Bleeding is a distressing, complex, and relatively common symptom in palliative care. It can present at many anatomical sites and vary in acuity and presentation.
Clinicians need to consider goals of care and prognosis in bleeding assessment, as these factors can impose the degree of investigation and intervention. Some imminently dying patients may not benefit from diagnostic workup or intervention even if the bleeding is profuse, while more stable patients can benefit from investigations if they would prevent a terminal bleed or symptom burden.
Clinicians should also be aware of what testing and interventions can be done in the current environment, as many patients may want to avoid being transferred. A complete blood count (CBC) or serum international normalized ratio (INR) of prothrombin time often can be done at home.
Initial interventions:
- Apply pressure, if anatomically possible, with an appropriate gauze or dressing.

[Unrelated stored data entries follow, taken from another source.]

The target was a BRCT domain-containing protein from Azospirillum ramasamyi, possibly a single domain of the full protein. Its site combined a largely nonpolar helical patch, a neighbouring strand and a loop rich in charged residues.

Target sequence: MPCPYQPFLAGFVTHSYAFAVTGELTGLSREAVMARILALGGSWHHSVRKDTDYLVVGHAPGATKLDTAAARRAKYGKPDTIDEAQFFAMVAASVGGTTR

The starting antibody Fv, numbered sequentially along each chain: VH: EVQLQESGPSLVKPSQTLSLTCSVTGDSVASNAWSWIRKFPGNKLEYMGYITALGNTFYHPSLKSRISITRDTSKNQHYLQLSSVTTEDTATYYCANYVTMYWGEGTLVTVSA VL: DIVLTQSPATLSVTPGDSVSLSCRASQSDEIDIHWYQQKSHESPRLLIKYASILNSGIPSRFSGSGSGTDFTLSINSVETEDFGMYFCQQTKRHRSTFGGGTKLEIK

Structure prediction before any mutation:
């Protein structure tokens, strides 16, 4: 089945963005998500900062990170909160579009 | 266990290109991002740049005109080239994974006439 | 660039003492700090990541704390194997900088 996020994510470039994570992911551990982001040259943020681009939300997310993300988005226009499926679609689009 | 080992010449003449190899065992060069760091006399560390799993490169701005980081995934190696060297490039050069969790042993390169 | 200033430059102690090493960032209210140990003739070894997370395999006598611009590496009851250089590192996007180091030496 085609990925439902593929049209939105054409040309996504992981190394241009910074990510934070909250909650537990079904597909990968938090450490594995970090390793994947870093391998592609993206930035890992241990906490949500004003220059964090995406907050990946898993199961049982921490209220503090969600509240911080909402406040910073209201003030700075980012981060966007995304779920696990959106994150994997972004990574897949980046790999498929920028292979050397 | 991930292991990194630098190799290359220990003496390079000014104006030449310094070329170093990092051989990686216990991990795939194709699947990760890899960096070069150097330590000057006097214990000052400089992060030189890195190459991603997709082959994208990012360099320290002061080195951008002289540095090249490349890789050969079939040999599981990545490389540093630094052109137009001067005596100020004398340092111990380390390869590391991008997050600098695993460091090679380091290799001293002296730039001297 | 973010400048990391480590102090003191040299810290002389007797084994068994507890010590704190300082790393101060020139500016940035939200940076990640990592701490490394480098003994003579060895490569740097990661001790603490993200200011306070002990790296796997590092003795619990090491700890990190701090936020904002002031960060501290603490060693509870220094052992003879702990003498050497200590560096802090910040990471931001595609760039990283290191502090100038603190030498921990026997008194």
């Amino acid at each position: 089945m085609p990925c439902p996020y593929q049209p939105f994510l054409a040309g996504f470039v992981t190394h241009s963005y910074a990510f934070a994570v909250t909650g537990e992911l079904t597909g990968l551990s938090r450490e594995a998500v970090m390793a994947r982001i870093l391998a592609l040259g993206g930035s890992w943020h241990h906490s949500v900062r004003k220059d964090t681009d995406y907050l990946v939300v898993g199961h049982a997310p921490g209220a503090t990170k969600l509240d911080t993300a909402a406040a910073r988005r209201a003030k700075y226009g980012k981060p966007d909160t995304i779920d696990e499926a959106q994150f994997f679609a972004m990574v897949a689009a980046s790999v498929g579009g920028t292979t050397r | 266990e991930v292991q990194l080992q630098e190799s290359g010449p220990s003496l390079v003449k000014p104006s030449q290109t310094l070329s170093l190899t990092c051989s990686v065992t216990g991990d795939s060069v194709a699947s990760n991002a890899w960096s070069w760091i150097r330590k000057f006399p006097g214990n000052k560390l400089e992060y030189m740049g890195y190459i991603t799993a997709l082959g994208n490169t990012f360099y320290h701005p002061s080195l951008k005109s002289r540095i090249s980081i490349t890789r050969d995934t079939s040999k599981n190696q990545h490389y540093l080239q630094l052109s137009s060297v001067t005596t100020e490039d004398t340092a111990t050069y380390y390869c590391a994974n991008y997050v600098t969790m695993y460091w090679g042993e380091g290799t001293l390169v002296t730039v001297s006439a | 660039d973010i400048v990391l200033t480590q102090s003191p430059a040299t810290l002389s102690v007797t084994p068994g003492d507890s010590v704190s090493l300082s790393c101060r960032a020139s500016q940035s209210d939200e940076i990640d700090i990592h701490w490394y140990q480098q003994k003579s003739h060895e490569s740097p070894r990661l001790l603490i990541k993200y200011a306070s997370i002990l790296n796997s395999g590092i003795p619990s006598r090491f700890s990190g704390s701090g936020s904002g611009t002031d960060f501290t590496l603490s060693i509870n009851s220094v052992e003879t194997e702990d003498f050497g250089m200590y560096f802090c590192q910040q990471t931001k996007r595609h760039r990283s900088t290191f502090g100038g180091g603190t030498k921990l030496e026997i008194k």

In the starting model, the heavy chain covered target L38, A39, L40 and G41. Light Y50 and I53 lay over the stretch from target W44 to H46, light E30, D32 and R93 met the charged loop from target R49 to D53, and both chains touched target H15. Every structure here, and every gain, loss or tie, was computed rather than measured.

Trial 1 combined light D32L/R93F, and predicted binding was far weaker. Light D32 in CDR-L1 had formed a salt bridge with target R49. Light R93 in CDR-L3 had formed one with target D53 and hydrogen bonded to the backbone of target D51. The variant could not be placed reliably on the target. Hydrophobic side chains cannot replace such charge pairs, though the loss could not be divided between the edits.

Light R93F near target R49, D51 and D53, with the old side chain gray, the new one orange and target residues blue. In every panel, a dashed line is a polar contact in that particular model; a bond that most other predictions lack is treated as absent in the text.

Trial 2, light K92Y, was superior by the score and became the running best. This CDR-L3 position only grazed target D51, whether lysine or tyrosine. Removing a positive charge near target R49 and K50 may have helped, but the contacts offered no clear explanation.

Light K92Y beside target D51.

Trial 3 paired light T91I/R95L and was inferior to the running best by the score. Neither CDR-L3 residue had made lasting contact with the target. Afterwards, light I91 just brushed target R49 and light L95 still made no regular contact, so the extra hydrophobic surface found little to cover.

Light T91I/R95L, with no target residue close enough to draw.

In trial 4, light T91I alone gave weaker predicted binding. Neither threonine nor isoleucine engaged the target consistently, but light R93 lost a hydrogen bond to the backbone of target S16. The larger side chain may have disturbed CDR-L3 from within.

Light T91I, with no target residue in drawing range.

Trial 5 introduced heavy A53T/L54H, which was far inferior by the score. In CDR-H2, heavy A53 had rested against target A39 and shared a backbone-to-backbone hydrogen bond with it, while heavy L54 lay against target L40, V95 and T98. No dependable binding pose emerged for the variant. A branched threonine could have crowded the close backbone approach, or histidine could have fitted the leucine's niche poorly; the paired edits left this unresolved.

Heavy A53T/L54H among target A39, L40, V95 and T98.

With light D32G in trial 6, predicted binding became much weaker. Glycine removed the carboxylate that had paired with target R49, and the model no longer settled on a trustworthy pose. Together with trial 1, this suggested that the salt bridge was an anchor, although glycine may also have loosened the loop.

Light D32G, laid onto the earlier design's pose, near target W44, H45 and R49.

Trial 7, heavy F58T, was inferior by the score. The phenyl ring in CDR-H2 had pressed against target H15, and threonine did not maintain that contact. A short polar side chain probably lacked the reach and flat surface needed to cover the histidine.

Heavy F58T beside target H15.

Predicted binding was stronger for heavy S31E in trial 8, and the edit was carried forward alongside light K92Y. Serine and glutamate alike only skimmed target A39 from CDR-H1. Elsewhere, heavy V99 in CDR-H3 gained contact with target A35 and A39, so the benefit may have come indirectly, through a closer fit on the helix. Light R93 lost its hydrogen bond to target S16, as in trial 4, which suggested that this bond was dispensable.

- Identify agents that can cause or exacerbate bleeding: enoxaparin, oral anticoagulants, aspirin, NSAIDs, chemotherapeutics, fish oil, omega fatty acids, ginseng, and ginkgo biloba.
Systemic treatments:
- Vitamin K: for patients on warfarin or with clotting factor deficiencies
- Transfusions: platelet, fresh frozen plasma, clotting factor concentrate, red blood cell transfusions
Local site management — some interventions are suggested for bleeding in specific anatomical sites:
- head and neck
- respiratory tract
- urinary tract
- gastrointestinal tract
See reference for more information.
All interventions must be considered in the context of the treatment burden and the duration of recovery from treatment, especially when life-expectancy is limited. Adapted from Liao P, Johnstone C, Rich ER. Palliative Care Network of Wisconsin. Fast facts and concepts #341. Bleeding management in hospice settings. Internet. Accessed on January 5, 2018.